What to produce: All lines from the one with "A11R is shown" through the close of the records below are to be set down exactly, and no others.

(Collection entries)
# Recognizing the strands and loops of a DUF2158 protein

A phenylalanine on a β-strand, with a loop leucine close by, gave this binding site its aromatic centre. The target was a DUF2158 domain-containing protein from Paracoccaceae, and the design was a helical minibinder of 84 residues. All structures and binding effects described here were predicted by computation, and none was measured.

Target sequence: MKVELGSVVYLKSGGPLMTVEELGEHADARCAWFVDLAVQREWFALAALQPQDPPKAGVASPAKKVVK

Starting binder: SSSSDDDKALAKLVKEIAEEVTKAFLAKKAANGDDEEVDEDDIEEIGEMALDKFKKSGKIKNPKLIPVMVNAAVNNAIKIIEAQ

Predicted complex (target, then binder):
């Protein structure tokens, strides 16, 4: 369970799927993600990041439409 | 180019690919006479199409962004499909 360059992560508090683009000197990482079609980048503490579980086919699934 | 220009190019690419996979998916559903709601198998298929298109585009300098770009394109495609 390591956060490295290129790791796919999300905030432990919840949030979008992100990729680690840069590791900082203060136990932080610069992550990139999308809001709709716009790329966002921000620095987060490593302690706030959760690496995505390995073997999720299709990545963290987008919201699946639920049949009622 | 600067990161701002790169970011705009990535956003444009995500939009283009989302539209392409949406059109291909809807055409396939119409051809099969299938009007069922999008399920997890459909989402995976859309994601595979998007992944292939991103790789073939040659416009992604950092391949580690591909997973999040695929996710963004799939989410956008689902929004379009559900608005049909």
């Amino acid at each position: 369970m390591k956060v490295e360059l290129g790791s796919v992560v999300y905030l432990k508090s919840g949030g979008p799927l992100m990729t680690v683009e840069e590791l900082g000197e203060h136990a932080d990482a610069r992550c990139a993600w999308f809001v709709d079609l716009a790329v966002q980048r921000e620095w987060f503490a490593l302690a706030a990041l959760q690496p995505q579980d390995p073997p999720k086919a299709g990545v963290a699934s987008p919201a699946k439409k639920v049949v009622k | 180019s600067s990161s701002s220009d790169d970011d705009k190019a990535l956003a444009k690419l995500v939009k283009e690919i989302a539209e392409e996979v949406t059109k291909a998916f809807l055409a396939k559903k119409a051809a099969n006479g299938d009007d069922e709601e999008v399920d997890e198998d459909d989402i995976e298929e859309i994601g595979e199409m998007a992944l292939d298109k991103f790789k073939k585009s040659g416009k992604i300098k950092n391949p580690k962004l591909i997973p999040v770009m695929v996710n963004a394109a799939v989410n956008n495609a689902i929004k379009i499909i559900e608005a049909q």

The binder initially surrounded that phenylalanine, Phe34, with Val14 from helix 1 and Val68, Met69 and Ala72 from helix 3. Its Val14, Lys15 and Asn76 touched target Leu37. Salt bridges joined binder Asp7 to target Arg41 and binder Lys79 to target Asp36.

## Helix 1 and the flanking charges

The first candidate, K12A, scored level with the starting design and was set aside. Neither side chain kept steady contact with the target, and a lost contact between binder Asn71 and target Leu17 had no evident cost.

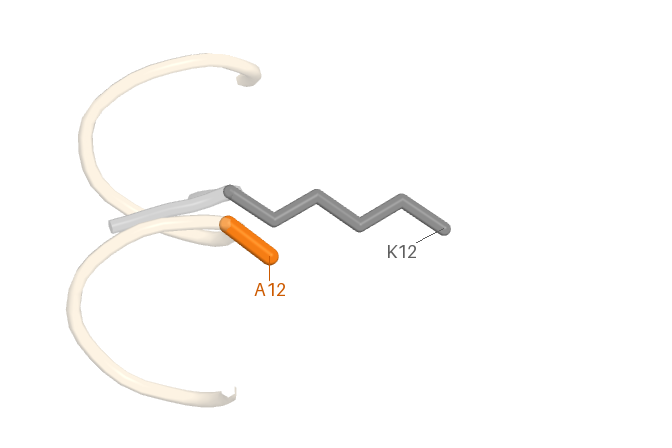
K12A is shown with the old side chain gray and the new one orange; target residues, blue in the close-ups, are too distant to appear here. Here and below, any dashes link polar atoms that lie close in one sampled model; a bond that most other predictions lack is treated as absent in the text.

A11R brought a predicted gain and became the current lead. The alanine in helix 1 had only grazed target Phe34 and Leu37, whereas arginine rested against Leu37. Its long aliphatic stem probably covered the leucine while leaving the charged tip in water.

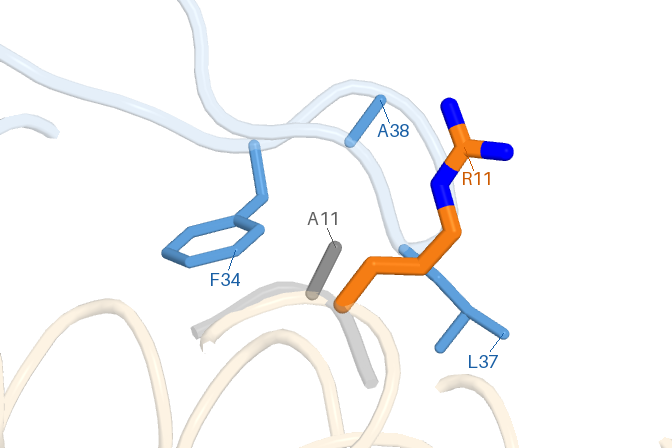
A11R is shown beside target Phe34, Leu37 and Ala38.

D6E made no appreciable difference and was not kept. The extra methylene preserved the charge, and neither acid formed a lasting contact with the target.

Answer section:
A11R is shown beside target Phe34, Leu37 and Ala38.

D6E made no appreciable difference and was not kept. The extra methylene preserved the charge, and neither acid formed a lasting contact with the target.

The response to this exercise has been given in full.